Record excerpts:
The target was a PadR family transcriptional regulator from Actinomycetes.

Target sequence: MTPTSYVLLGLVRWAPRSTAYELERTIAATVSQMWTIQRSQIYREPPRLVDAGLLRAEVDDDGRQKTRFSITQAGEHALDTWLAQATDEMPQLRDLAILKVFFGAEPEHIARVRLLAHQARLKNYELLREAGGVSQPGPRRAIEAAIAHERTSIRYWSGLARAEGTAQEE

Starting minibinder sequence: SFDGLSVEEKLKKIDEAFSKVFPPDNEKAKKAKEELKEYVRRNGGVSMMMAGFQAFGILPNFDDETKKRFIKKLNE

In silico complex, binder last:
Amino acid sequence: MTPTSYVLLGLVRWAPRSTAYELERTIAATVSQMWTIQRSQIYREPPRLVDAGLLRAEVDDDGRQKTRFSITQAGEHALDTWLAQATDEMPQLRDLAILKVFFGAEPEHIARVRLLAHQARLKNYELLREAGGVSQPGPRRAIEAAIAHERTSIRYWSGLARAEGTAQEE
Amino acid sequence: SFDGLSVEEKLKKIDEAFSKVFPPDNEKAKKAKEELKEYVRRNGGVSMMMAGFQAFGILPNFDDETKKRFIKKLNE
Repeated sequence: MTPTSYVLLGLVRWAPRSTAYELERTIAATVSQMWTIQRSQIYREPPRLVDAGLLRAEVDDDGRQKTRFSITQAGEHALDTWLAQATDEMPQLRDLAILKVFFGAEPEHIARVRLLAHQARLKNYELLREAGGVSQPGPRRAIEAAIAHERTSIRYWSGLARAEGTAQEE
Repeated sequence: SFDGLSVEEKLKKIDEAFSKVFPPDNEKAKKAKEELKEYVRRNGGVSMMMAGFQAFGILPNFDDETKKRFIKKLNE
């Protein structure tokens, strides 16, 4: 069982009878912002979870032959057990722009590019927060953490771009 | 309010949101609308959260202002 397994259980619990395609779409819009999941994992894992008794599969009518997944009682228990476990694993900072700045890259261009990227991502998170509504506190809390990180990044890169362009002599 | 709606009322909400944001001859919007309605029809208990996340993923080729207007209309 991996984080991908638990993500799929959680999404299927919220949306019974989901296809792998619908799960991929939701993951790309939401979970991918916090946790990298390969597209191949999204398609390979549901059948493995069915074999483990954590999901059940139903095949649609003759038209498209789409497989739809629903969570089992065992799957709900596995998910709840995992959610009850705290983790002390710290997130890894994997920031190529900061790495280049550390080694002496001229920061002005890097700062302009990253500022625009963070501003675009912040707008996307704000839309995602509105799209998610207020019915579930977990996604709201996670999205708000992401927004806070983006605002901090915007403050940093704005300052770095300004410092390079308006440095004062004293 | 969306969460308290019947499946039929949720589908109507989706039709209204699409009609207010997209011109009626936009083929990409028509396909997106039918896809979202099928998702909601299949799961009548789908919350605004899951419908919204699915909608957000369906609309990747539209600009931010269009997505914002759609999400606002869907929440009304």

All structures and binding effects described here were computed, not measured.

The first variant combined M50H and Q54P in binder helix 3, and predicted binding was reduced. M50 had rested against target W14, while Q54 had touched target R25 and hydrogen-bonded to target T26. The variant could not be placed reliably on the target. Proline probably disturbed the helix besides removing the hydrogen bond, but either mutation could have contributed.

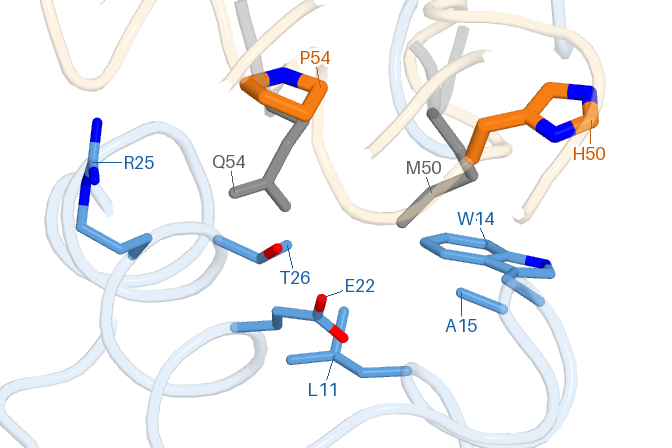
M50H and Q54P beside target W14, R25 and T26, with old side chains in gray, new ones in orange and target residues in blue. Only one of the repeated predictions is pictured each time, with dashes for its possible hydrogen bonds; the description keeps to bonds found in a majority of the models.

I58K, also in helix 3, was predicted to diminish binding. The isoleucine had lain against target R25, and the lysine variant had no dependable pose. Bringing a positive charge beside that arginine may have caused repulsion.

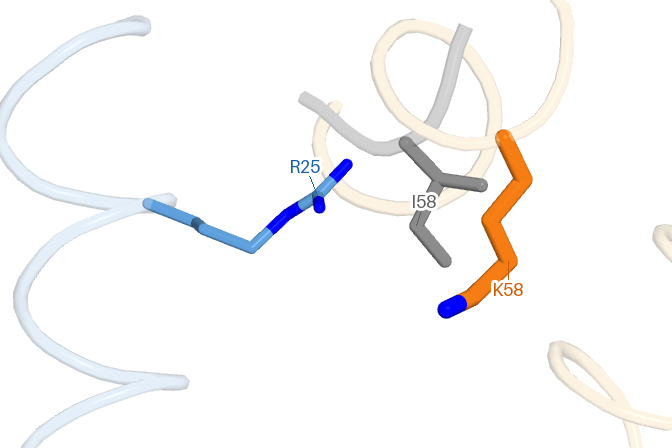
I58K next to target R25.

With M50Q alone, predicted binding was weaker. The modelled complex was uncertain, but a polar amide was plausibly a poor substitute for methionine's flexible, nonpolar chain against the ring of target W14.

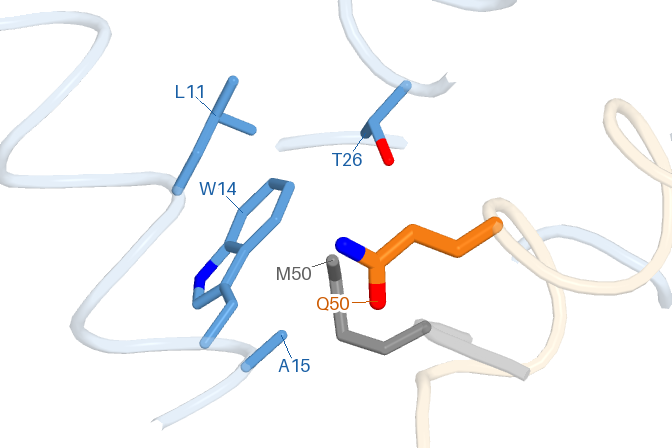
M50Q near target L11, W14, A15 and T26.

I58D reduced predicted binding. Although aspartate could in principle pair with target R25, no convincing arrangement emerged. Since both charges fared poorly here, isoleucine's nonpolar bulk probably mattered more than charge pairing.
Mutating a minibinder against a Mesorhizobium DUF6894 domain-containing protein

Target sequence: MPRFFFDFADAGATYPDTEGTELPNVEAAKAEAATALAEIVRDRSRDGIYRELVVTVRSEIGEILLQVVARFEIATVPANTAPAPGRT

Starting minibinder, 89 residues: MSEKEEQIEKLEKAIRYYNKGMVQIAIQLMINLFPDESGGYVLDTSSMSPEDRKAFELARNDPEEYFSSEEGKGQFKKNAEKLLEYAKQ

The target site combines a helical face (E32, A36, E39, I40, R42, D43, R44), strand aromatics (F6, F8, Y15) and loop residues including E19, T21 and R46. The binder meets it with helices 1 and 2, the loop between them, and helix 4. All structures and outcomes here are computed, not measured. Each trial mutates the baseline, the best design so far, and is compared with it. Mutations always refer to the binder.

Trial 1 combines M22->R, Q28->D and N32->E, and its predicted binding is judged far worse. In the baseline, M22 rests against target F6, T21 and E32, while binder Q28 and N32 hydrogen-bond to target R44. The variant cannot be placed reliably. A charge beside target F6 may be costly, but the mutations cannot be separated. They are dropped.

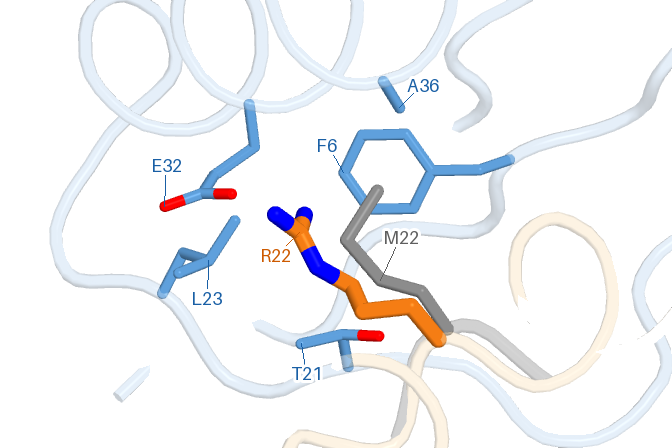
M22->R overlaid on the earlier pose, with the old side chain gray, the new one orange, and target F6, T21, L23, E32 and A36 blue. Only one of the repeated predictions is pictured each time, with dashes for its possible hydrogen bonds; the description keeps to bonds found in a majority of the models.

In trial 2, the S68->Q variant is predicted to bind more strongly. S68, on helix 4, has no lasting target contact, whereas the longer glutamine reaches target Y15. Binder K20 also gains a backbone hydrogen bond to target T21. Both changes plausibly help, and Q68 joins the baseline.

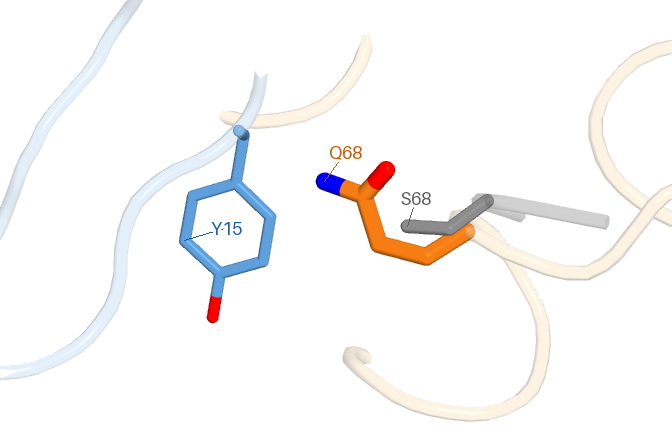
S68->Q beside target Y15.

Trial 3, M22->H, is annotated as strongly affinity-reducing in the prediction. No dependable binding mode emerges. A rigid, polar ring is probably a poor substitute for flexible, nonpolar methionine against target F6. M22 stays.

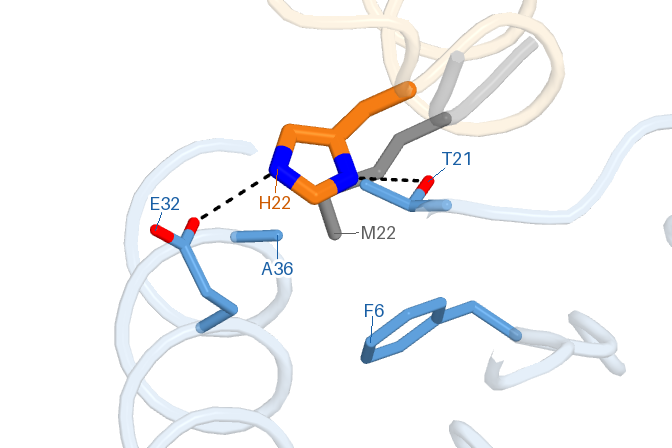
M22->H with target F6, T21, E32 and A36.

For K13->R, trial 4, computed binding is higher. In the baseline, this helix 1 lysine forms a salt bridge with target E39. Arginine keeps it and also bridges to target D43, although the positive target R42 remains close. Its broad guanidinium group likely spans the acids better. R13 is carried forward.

Exercise brief:
Taking the entries above, write out exactly each line from the one holding "I58D reduced predicted" to the one holding "Starting minibinder, 89", both included, and stop there.

Response box:
I58D reduced predicted binding. Although aspartate could in principle pair with target R25, no convincing arrangement emerged. Since both charges fared poorly here, isoleucine's nonpolar bulk probably mattered more than charge pairing.
Mutating a minibinder against a Mesorhizobium DUF6894 domain-containing protein

Target sequence: MPRFFFDFADAGATYPDTEGTELPNVEAAKAEAATALAEIVRDRSRDGIYRELVVTVRSEIGEILLQVVARFEIATVPANTAPAPGRT

Starting minibinder, 89 residues: MSEKEEQIEKLEKAIRYYNKGMVQIAIQLMINLFPDESGGYVLDTSSMSPEDRKAFELARNDPEEYFSSEEGKGQFKKNAEKLLEYAKQ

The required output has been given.